Start of Block

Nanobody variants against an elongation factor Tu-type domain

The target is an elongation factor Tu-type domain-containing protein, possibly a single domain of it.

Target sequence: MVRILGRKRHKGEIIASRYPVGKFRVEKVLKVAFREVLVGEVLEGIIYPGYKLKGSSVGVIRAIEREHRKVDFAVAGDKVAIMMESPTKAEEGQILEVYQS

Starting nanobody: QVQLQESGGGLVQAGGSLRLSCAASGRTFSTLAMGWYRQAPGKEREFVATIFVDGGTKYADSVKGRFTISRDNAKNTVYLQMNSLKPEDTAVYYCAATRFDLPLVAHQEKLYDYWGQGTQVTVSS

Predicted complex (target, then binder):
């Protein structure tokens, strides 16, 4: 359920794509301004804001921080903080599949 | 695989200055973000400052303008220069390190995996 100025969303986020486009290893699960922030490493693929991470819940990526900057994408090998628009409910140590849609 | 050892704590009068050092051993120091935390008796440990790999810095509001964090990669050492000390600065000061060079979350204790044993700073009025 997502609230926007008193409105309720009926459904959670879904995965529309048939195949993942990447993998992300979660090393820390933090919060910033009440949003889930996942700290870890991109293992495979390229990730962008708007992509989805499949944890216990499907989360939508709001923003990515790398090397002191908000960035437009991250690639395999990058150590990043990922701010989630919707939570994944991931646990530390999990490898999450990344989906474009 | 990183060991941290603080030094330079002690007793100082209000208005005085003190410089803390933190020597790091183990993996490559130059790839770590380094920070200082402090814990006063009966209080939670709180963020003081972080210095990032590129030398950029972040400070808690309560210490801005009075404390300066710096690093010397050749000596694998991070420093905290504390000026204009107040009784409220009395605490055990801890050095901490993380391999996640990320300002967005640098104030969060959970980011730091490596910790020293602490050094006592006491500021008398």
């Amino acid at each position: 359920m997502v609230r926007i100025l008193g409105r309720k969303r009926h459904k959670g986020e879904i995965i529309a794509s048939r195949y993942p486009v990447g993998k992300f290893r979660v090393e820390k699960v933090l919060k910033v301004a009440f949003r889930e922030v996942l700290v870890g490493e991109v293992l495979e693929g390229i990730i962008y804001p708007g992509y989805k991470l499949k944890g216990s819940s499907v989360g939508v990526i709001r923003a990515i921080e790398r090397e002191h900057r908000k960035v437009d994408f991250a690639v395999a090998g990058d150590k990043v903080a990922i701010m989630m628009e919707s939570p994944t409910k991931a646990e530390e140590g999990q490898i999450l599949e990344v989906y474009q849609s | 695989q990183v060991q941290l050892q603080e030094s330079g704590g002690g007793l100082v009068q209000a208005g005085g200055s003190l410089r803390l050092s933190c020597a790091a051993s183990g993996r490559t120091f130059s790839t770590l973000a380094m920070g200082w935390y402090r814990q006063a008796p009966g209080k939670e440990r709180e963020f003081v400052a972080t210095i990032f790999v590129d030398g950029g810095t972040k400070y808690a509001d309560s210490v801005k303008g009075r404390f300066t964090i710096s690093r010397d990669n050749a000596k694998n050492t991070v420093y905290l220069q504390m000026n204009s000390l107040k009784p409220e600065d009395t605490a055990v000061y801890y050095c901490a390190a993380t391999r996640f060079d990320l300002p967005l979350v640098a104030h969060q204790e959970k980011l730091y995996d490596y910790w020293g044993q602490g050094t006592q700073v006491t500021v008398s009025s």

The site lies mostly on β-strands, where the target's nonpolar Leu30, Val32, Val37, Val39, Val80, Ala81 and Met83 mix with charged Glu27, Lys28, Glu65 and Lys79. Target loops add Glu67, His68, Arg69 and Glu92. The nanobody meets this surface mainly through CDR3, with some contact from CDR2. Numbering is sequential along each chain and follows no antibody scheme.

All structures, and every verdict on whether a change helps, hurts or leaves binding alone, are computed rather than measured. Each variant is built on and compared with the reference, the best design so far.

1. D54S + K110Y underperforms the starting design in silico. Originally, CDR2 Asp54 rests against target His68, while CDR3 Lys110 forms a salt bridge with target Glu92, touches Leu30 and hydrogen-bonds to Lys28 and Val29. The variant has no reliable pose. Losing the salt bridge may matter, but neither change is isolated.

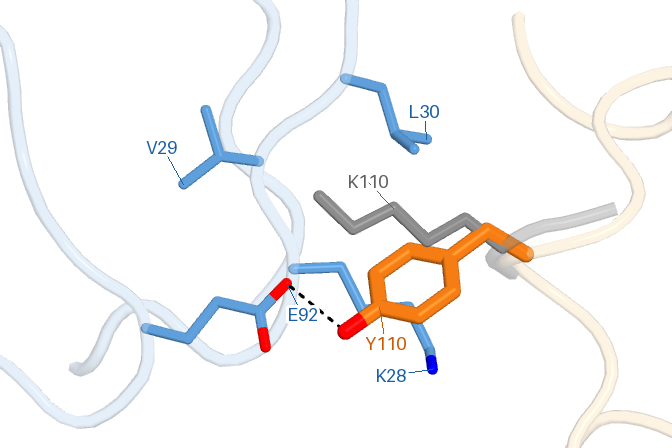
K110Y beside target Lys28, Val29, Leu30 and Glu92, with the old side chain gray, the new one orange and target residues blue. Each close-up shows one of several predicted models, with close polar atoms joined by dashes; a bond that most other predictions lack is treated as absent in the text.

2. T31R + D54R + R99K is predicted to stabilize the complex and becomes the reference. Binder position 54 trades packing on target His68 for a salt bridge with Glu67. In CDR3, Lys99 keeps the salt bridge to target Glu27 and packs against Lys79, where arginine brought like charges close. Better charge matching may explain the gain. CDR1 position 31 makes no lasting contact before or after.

End of Block

:: PROBLEM REQUIREMENTS ::
Word for word, restate all of the material above except its pictures.

:: RESULT FOR THIS EXERCISE ::
Nanobody variants against an elongation factor Tu-type domain

The target is an elongation factor Tu-type domain-containing protein, possibly a single domain of it.

Target sequence: MVRILGRKRHKGEIIASRYPVGKFRVEKVLKVAFREVLVGEVLEGIIYPGYKLKGSSVGVIRAIEREHRKVDFAVAGDKVAIMMESPTKAEEGQILEVYQS

Starting nanobody: QVQLQESGGGLVQAGGSLRLSCAASGRTFSTLAMGWYRQAPGKEREFVATIFVDGGTKYADSVKGRFTISRDNAKNTVYLQMNSLKPEDTAVYYCAATRFDLPLVAHQEKLYDYWGQGTQVTVSS

Predicted complex (target, then binder):
């Protein structure tokens, strides 16, 4: 359920794509301004804001921080903080599949 | 695989200055973000400052303008220069390190995996 100025969303986020486009290893699960922030490493693929991470819940990526900057994408090998628009409910140590849609 | 050892704590009068050092051993120091935390008796440990790999810095509001964090990669050492000390600065000061060079979350204790044993700073009025 997502609230926007008193409105309720009926459904959670879904995965529309048939195949993942990447993998992300979660090393820390933090919060910033009440949003889930996942700290870890991109293992495979390229990730962008708007992509989805499949944890216990499907989360939508709001923003990515790398090397002191908000960035437009991250690639395999990058150590990043990922701010989630919707939570994944991931646990530390999990490898999450990344989906474009 | 990183060991941290603080030094330079002690007793100082209000208005005085003190410089803390933190020597790091183990993996490559130059790839770590380094920070200082402090814990006063009966209080939670709180963020003081972080210095990032590129030398950029972040400070808690309560210490801005009075404390300066710096690093010397050749000596694998991070420093905290504390000026204009107040009784409220009395605490055990801890050095901490993380391999996640990320300002967005640098104030969060959970980011730091490596910790020293602490050094006592006491500021008398």
């Amino acid at each position: 359920m997502v609230r926007i100025l008193g409105r309720k969303r009926h459904k959670g986020e879904i995965i529309a794509s048939r195949y993942p486009v990447g993998k992300f290893r979660v090393e820390k699960v933090l919060k910033v301004a009440f949003r889930e922030v996942l700290v870890g490493e991109v293992l495979e693929g390229i990730i962008y804001p708007g992509y989805k991470l499949k944890g216990s819940s499907v989360g939508v990526i709001r923003a990515i921080e790398r090397e002191h900057r908000k960035v437009d994408f991250a690639v395999a090998g990058d150590k990043v903080a990922i701010m989630m628009e919707s939570p994944t409910k991931a646990e530390e140590g999990q490898i999450l599949e990344v989906y474009q849609s | 695989q990183v060991q941290l050892q603080e030094s330079g704590g002690g007793l100082v009068q209000a208005g005085g200055s003190l410089r803390l050092s933190c020597a790091a051993s183990g993996r490559t120091f130059s790839t770590l973000a380094m920070g200082w935390y402090r814990q006063a008796p009966g209080k939670e440990r709180e963020f003081v400052a972080t210095i990032f790999v590129d030398g950029g810095t972040k400070y808690a509001d309560s210490v801005k303008g009075r404390f300066t964090i710096s690093r010397d990669n050749a000596k694998n050492t991070v420093y905290l220069q504390m000026n204009s000390l107040k009784p409220e600065d009395t605490a055990v000061y801890y050095c901490a390190a993380t391999r996640f060079d990320l300002p967005l979350v640098a104030h969060q204790e959970k980011l730091y995996d490596y910790w020293g044993q602490g050094t006592q700073v006491t500021v008398s009025s």

The site lies mostly on β-strands, where the target's nonpolar Leu30, Val32, Val37, Val39, Val80, Ala81 and Met83 mix with charged Glu27, Lys28, Glu65 and Lys79. Target loops add Glu67, His68, Arg69 and Glu92. The nanobody meets this surface mainly through CDR3, with some contact from CDR2. Numbering is sequential along each chain and follows no antibody scheme.

All structures, and every verdict on whether a change helps, hurts or leaves binding alone, are computed rather than measured. Each variant is built on and compared with the reference, the best design so far.

1. D54S + K110Y underperforms the starting design in silico. Originally, CDR2 Asp54 rests against target His68, while CDR3 Lys110 forms a salt bridge with target Glu92, touches Leu30 and hydrogen-bonds to Lys28 and Val29. The variant has no reliable pose. Losing the salt bridge may matter, but neither change is isolated.

K110Y beside target Lys28, Val29, Leu30 and Glu92, with the old side chain gray, the new one orange and target residues blue. Each close-up shows one of several predicted models, with close polar atoms joined by dashes; a bond that most other predictions lack is treated as absent in the text.

2. T31R + D54R + R99K is predicted to stabilize the complex and becomes the reference. Binder position 54 trades packing on target His68 for a salt bridge with Glu67. In CDR3, Lys99 keeps the salt bridge to target Glu27 and packs against Lys79, where arginine brought like charges close. Better charge matching may explain the gain. CDR1 position 31 makes no lasting contact before or after.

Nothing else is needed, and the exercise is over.